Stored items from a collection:
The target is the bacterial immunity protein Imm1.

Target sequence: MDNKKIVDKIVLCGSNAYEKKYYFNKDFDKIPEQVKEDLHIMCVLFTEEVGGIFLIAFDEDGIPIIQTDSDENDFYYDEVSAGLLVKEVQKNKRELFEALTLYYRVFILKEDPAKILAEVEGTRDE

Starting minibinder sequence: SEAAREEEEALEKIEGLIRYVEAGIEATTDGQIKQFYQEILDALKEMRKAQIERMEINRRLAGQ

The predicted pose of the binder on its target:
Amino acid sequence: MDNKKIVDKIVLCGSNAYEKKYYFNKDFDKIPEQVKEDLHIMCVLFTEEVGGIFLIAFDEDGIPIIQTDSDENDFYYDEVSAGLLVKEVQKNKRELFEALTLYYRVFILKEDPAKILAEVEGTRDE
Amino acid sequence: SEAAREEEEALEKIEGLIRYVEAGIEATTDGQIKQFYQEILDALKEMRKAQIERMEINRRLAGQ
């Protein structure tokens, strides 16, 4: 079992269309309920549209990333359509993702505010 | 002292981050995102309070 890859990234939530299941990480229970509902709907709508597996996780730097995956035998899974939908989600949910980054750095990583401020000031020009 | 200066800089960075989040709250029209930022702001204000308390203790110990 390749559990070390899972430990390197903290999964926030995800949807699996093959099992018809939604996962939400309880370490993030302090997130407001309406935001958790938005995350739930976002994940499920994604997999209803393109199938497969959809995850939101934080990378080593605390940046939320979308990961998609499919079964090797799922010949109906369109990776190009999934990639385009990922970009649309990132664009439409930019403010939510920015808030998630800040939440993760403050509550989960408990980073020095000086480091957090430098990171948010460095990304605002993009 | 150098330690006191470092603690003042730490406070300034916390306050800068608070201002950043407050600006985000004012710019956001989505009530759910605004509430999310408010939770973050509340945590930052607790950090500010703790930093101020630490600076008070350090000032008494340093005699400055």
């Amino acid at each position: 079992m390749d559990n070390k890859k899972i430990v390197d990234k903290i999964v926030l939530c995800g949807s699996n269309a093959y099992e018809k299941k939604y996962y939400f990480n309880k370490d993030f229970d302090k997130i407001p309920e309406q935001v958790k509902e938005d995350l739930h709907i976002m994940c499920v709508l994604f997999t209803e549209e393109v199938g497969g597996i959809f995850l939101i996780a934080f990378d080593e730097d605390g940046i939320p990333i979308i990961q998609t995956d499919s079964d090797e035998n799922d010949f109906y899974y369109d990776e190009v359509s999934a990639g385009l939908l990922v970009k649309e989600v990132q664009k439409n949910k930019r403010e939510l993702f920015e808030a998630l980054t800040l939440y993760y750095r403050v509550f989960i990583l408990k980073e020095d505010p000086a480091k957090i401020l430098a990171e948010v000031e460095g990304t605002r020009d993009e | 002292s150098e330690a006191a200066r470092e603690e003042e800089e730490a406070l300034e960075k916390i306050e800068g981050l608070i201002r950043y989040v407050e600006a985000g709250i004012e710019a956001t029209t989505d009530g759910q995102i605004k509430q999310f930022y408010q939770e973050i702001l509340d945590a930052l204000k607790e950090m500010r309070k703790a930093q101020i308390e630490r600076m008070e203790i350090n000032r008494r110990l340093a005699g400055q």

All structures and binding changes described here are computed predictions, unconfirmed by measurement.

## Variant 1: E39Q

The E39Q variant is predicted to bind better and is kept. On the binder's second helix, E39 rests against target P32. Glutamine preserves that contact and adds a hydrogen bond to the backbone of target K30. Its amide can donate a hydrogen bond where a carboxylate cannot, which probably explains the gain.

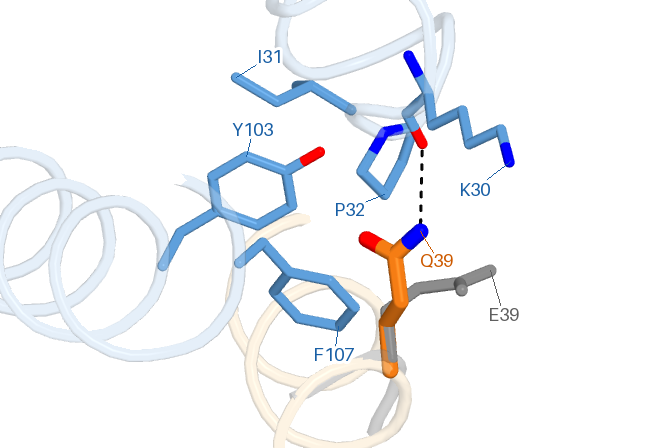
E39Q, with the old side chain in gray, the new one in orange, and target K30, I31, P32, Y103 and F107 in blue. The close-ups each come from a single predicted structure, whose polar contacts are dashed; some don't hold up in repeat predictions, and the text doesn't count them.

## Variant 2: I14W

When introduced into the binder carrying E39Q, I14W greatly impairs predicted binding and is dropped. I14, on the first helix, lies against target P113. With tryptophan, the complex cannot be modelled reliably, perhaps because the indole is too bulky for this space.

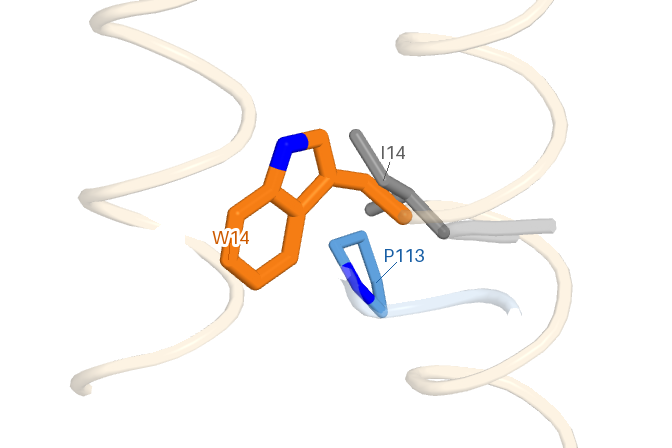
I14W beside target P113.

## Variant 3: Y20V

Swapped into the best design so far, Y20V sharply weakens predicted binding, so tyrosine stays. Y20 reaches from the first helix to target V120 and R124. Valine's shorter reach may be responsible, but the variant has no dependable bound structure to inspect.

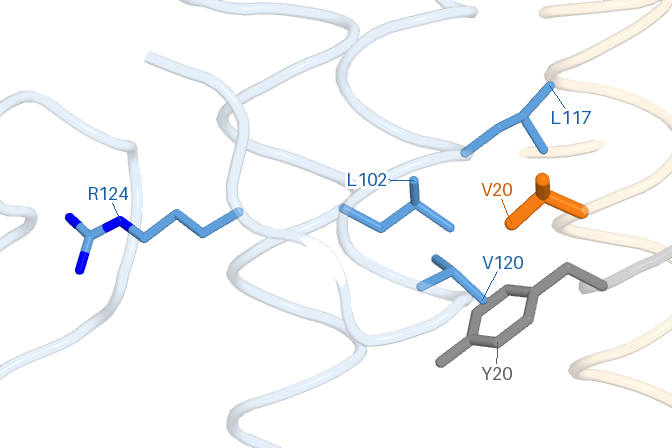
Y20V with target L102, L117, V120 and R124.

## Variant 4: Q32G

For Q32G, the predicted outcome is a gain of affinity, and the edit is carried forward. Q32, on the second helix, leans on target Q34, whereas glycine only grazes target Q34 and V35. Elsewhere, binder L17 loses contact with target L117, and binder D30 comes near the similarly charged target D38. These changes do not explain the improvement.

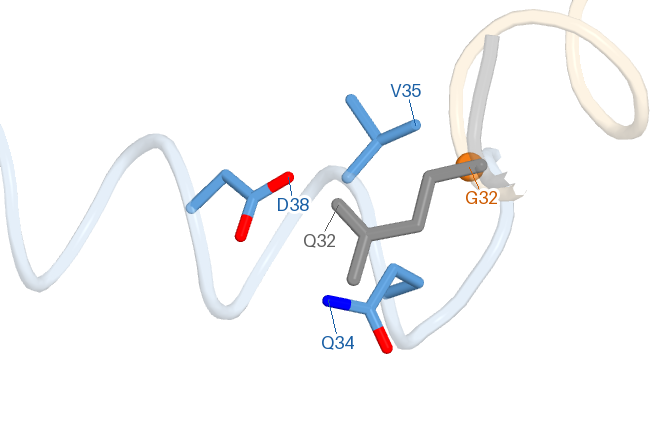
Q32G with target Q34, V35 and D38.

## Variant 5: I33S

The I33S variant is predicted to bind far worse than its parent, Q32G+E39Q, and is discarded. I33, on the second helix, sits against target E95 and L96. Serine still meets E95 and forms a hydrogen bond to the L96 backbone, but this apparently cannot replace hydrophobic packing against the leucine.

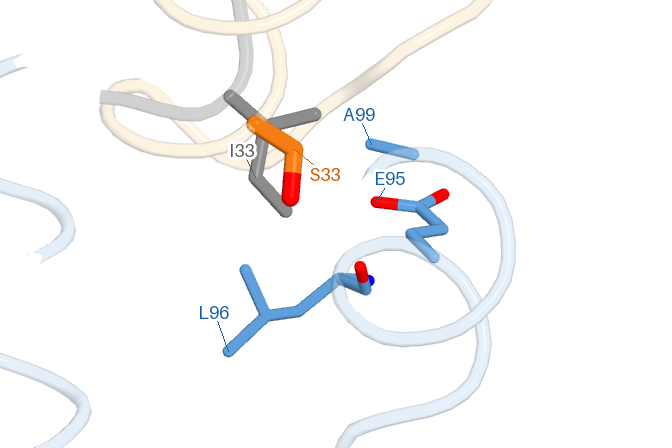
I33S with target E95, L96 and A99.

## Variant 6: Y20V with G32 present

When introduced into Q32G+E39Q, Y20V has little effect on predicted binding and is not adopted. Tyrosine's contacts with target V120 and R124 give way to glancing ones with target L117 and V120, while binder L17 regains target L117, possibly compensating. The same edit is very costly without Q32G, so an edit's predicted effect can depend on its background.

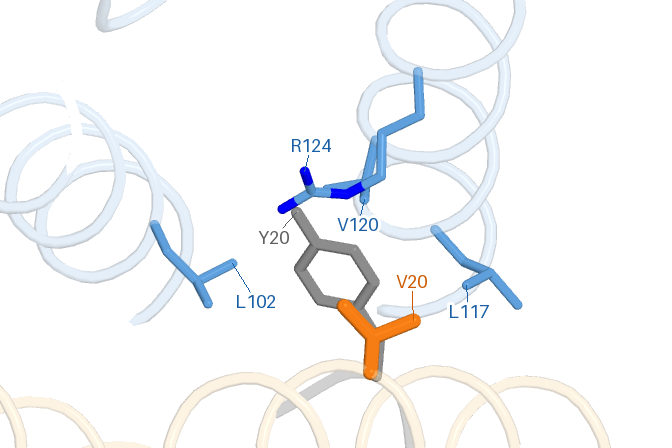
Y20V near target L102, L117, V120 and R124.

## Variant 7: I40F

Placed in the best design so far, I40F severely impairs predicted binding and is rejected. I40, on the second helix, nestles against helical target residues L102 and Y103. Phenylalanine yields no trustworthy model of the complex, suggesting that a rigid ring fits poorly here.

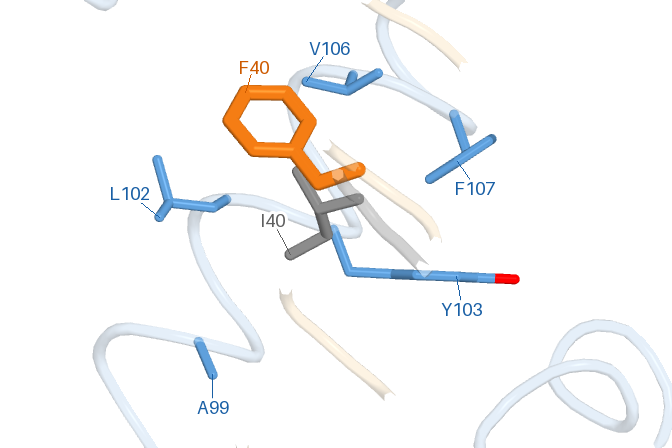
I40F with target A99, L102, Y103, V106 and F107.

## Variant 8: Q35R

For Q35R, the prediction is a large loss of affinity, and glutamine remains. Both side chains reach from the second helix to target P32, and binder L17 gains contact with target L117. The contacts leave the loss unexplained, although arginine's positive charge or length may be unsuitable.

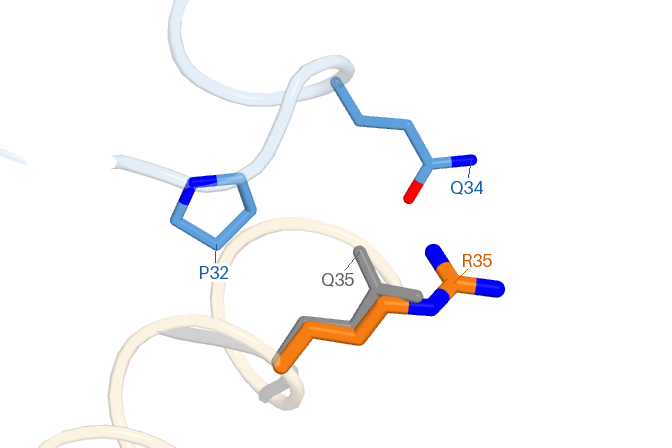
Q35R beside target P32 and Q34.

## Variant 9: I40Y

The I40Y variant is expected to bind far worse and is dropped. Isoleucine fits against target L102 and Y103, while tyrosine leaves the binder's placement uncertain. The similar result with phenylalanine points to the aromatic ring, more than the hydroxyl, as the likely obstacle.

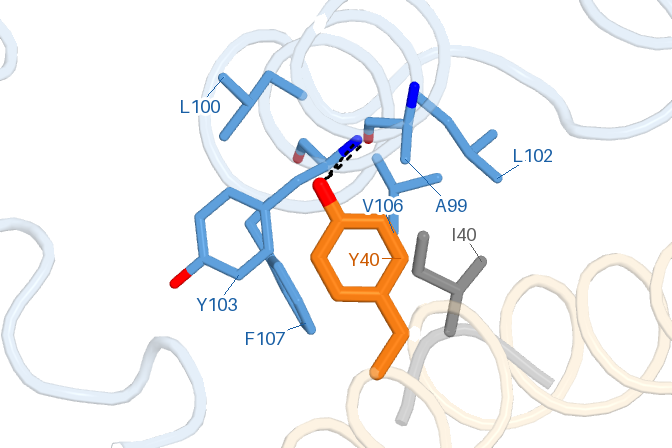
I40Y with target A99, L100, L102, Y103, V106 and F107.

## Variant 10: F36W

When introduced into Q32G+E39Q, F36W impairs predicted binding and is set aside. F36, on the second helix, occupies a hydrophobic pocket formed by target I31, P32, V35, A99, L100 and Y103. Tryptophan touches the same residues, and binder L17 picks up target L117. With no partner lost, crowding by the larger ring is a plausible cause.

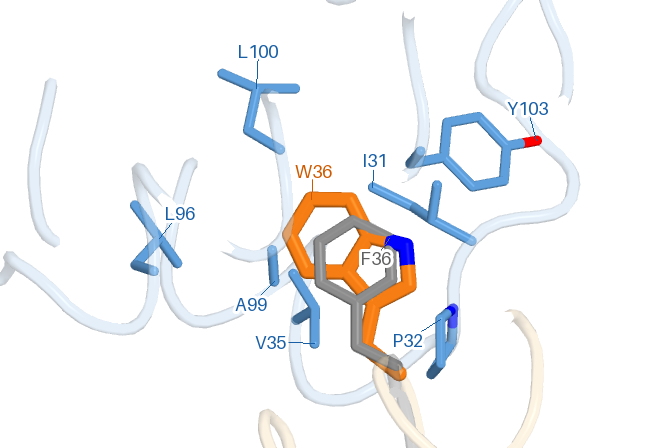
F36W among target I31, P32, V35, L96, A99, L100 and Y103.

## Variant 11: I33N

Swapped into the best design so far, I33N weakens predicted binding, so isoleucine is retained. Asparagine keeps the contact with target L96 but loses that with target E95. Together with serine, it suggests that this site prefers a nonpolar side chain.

...

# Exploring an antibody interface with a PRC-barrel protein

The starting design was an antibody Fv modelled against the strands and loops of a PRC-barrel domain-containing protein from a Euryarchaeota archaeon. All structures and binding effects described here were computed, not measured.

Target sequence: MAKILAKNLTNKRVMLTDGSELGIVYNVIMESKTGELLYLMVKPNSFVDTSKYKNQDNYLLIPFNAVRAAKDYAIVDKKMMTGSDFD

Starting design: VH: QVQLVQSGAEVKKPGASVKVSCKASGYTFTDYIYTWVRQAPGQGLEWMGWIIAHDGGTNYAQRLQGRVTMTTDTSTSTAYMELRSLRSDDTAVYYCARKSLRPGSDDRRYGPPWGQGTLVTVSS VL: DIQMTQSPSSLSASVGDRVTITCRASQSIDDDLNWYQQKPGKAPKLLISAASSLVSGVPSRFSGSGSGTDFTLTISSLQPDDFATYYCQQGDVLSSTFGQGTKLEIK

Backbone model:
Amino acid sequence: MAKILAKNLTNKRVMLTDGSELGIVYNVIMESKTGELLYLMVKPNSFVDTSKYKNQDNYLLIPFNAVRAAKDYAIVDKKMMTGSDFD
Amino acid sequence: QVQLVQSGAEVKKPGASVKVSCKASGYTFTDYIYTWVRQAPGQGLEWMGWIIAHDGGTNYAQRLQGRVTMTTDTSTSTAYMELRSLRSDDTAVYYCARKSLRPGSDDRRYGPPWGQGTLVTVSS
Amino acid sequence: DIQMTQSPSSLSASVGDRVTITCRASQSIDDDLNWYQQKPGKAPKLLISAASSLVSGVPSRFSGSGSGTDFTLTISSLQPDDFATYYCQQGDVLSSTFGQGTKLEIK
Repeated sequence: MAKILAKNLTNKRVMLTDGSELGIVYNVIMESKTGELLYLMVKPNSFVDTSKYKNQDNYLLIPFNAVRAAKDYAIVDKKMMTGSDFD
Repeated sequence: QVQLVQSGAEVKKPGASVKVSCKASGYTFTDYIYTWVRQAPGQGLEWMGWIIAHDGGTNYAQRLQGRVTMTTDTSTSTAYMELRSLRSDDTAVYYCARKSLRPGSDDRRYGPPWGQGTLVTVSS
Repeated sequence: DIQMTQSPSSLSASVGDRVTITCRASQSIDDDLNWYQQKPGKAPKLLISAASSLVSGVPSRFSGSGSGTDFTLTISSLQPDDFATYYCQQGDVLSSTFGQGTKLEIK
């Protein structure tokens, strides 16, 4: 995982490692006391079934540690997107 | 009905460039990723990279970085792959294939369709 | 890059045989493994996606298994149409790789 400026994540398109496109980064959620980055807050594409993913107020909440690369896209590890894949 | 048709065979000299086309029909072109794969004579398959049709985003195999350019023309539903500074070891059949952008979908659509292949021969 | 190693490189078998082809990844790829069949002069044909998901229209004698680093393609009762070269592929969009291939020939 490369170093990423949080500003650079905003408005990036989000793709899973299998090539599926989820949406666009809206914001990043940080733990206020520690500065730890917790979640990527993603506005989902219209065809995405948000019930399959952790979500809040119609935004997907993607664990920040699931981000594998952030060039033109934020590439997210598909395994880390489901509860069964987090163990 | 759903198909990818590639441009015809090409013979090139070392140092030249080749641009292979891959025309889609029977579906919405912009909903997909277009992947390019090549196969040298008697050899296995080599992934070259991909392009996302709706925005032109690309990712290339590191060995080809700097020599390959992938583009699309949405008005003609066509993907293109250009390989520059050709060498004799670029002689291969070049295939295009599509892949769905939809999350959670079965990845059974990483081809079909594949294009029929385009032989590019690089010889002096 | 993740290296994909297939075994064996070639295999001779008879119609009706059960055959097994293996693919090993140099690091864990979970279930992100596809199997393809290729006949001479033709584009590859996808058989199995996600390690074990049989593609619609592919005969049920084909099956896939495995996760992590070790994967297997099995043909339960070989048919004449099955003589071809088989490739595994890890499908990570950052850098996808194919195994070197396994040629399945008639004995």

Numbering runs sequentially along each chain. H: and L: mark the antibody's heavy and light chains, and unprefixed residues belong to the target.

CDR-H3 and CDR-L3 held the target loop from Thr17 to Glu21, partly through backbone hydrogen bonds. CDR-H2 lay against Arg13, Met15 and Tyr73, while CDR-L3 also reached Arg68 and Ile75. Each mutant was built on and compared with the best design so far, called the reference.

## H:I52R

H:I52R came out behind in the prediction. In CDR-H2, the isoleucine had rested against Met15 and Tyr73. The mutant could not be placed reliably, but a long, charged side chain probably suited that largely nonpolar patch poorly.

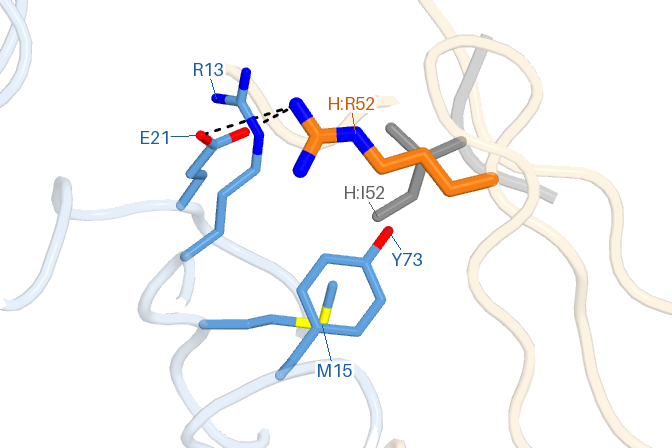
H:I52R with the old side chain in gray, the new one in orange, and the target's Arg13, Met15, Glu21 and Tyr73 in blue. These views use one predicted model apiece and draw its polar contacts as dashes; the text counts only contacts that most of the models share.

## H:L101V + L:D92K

---

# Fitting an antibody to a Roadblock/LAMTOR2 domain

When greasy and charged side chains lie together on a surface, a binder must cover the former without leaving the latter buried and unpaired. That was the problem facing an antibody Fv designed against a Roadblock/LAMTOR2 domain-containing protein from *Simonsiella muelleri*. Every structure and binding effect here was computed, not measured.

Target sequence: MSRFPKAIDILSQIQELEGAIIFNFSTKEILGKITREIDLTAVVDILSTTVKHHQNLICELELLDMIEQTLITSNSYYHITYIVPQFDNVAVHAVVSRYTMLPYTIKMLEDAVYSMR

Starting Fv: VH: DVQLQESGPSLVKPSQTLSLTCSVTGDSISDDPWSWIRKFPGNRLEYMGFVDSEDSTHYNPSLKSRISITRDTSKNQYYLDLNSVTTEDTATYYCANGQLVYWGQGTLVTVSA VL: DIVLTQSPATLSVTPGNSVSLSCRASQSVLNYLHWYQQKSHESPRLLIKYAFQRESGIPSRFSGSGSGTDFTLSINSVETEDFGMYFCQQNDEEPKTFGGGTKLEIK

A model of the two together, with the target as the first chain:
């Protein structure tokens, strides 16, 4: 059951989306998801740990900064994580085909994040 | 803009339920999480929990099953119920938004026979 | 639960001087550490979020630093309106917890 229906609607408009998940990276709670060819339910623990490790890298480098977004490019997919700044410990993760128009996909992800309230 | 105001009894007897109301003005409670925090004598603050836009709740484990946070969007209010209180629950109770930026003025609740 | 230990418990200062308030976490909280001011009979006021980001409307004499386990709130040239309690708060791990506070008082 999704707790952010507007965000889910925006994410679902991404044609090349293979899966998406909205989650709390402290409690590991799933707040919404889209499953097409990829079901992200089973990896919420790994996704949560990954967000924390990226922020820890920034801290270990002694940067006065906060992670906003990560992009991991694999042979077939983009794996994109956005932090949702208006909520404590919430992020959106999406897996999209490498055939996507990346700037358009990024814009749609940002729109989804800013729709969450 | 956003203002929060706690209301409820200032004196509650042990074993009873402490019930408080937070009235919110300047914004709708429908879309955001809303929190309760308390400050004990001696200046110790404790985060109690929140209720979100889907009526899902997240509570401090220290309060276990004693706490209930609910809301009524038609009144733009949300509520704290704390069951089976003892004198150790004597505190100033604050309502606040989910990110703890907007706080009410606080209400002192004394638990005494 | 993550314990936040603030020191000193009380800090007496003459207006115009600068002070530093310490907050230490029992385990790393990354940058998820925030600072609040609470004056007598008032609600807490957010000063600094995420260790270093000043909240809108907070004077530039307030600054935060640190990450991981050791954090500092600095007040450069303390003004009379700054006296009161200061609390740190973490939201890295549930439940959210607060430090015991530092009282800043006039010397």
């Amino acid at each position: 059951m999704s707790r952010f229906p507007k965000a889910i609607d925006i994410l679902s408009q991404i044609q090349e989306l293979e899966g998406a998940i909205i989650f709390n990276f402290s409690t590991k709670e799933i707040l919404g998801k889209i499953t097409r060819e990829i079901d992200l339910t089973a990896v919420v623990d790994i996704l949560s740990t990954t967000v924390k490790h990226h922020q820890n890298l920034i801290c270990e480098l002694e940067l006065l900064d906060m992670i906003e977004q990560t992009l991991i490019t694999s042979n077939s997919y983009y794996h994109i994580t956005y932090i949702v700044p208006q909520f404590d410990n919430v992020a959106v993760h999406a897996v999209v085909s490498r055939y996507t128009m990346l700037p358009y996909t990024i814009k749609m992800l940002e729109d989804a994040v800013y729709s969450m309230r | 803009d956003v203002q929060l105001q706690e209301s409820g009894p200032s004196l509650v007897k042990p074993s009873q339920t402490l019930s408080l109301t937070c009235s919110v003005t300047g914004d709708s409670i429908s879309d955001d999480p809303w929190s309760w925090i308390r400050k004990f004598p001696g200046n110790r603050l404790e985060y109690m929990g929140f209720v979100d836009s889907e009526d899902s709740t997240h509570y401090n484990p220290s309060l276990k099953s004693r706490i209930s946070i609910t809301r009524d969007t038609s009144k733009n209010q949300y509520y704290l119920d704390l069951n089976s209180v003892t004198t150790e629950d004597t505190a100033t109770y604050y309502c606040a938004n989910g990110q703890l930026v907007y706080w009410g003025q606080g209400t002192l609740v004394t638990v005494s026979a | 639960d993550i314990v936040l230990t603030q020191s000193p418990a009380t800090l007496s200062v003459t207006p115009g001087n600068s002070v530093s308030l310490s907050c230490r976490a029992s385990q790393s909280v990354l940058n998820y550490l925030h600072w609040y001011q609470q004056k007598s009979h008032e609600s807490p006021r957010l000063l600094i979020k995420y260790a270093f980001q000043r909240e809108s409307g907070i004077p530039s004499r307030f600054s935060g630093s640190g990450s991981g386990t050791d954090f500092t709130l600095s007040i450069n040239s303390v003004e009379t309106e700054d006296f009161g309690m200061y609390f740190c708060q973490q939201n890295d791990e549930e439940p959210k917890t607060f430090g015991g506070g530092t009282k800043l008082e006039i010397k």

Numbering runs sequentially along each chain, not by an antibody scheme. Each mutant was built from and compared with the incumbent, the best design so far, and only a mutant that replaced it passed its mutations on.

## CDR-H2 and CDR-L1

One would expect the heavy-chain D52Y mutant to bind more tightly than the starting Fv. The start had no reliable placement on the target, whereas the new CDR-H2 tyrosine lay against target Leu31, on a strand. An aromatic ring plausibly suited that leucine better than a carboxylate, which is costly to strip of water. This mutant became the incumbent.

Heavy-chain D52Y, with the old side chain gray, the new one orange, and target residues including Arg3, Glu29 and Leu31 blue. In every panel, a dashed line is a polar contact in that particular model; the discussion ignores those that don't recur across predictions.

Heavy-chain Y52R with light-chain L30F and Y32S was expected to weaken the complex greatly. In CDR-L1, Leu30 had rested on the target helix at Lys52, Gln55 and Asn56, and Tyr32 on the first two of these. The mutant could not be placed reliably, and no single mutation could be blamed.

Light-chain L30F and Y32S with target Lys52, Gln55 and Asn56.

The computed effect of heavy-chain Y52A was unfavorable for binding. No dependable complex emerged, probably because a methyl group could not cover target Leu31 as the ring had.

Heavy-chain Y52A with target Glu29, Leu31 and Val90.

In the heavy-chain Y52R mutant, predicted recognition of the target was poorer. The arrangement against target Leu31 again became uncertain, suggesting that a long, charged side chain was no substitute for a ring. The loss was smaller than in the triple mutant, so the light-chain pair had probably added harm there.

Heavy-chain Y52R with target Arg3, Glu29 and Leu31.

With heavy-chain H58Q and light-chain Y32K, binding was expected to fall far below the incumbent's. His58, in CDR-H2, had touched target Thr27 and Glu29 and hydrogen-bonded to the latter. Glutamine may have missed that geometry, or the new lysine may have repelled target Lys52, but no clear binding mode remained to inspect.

**Task details**
Among the records above, find the lines where the word "hydrophobic" appears and copy them.

**Task output**
The I33S variant is predicted to bind far worse than its parent, Q32G+E39Q, and is discarded. I33, on the second helix, sits against target E95 and L96. Serine still meets E95 and forms a hydrogen bond to the L96 backbone, but this apparently cannot replace hydrophobic packing against the leucine.
When introduced into Q32G+E39Q, F36W impairs predicted binding and is set aside. F36, on the second helix, occupies a hydrophobic pocket formed by target I31, P32, V35, A99, L100 and Y103. Tryptophan touches the same residues, and binder L17 picks up target L117. With no partner lost, crowding by the larger ring is a plausible cause.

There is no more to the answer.